Notwithstanding the court’s decision, Glebe Farms will probably not let that crisis go to waste. People love a good David v Goliath story, bringing an unprecedented spotlight on a small producer that doesn’t normally have access to BBC News coverage. Meanwhile, Oatly may well win a trademark fight, setting the grounds for a bigger one in the long term; and look, whether that’s how your woken heart wishes to see it or not, it does present it to the mainstream as a reliable, credible company playing at the top of the category. At this stage, the question is not so much whether Oatly should have taken this step, but whether it took it a little too complacently.

So far, its public statements have been disappointingly corporate. Operationally, it’s done a good job trying to respond individually to everyone who would tag it on social media (leaving little-to-no post unanswered on LinkedIn). But tonally, something feels a little off when your brand-next-door starts talking like another lawyered-up big corporation whose first duty is to increase shareholder value. Fiduciary responsibility is a reality, but it’s not been part of Oatly’s vocabulary.

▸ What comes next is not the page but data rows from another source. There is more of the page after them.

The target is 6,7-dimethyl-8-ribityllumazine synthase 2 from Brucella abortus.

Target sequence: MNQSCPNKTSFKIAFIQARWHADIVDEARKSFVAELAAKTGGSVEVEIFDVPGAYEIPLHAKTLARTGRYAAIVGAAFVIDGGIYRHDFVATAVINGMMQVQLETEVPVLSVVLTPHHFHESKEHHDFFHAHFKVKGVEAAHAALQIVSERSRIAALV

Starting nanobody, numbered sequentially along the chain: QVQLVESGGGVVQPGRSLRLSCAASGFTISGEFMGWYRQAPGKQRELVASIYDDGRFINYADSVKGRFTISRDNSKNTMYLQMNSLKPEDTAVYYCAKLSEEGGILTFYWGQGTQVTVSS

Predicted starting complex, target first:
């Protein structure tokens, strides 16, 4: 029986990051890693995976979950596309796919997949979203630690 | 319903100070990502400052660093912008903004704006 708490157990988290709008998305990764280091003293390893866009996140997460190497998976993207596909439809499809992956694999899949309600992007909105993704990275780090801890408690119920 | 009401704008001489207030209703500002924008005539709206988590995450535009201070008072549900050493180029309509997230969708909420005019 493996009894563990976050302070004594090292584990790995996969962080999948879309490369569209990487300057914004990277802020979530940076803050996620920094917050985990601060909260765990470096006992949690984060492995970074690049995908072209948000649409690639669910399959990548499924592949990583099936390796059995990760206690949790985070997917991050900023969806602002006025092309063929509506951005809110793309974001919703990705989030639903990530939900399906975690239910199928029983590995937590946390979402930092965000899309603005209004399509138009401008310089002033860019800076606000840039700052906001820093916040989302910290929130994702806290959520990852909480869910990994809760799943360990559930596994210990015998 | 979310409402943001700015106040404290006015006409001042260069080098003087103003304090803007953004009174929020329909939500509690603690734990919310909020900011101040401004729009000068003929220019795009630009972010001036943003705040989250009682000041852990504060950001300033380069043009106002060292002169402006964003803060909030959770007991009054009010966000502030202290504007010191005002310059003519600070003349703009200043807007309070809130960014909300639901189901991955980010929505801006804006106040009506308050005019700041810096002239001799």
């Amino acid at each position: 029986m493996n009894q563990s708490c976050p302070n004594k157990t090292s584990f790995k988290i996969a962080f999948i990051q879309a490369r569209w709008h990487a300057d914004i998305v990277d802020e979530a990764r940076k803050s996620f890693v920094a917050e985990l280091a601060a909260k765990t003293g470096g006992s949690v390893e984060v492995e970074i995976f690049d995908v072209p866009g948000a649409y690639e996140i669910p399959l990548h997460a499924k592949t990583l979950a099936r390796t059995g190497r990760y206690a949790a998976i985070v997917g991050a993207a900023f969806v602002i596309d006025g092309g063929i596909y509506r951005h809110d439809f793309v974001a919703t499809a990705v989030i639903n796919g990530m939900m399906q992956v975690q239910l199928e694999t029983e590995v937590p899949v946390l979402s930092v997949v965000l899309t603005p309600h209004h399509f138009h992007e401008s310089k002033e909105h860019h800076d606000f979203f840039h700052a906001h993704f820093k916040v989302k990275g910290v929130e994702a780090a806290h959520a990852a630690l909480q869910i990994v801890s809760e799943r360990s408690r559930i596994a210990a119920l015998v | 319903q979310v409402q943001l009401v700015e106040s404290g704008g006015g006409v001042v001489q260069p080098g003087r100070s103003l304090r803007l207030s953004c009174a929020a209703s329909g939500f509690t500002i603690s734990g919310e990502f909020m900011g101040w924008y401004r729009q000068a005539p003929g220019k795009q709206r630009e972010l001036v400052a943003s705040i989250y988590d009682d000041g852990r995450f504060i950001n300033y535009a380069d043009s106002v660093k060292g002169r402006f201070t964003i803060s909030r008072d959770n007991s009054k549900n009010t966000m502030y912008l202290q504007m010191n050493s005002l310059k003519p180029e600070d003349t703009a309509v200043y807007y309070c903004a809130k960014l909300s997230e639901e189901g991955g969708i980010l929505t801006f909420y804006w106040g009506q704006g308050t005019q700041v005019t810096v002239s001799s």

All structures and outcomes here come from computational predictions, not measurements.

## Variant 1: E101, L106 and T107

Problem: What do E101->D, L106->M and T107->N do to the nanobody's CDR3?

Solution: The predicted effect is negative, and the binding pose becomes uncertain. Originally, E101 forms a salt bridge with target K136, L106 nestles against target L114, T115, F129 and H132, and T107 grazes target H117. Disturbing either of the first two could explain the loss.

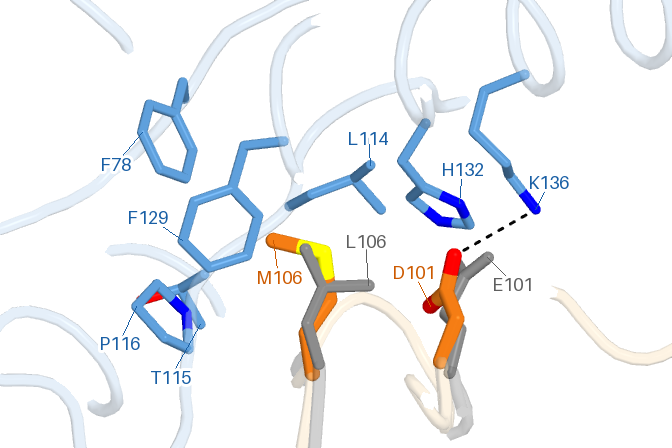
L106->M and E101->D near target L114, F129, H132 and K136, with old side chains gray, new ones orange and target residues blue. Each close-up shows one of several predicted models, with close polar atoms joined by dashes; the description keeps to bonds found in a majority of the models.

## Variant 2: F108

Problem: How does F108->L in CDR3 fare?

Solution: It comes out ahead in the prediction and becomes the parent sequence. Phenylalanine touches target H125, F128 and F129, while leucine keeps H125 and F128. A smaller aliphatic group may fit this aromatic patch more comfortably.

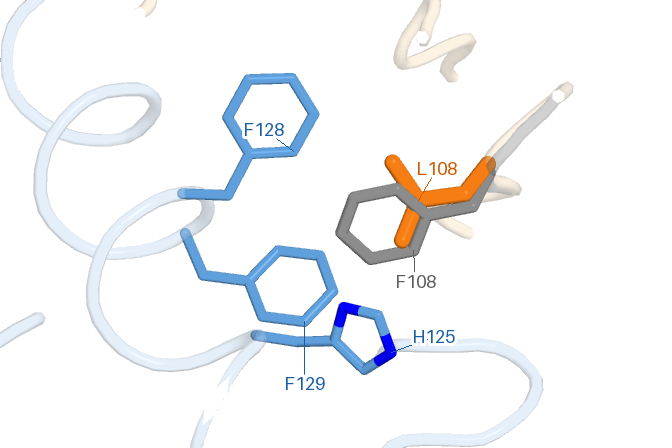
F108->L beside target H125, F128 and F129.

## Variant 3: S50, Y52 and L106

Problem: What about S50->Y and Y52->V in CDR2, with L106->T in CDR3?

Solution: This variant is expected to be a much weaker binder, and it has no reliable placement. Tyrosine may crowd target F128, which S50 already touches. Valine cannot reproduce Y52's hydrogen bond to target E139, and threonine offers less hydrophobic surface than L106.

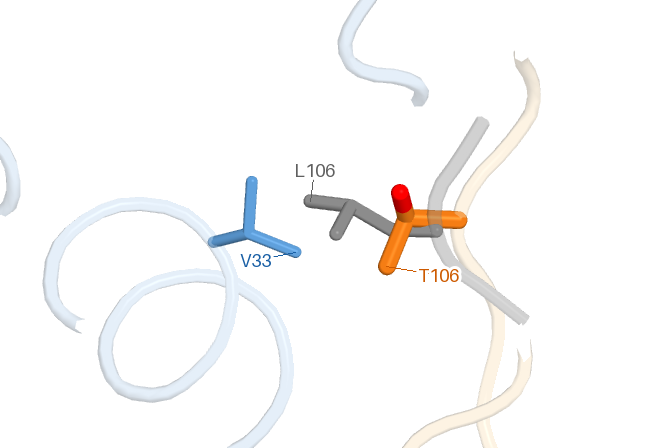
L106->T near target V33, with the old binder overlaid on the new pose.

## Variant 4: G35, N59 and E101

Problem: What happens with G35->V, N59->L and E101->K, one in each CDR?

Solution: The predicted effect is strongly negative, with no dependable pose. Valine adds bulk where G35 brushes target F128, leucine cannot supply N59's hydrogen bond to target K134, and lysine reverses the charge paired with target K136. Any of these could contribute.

Assuming its legal actions had to be made, it could have used this ordeal more to its advantage by framing more towards PureOaty’s benefit. First of all, it could be laughing a bit more about the Soy v PureOaty difference, a clear indication that, taken in context, Glebe Farms is trying to surf the (naturally) sweet wave of Oatly. It could have also used this as a way to celebrate the farmer’s foray into the category. If we are to believe it, this fight is not about ruining the farmer, it’s about protecting the trademark. If what it wants is for it (and every brand after) to not use ‘Oat-y’ in its name, then focus on that and show support for the business behind the infringement. Celebrate the fact it hopes it’ll put the spotlight on yet another brick in this progressive wall.

Give a hat tip to Glebe Farms, and maybe even look for creative ways to reduce its legal fees at the end when Oatly wins it all. Use this as a public reminder that it wants the world of oat milk to succeed at large. Oatly have brilliant writers and creatives who mastered the art of building this equity. But it’s important to take the measure of corporate actions, not just words or social contact, to shape a company’s reputation. And when Oatly’s is built on being the unusual alternative, it probably shouldn’t just be (big) business as usual.

Shann Biglione is co-founder and head of product at Kelp and former Zenith and Publicis Media exec.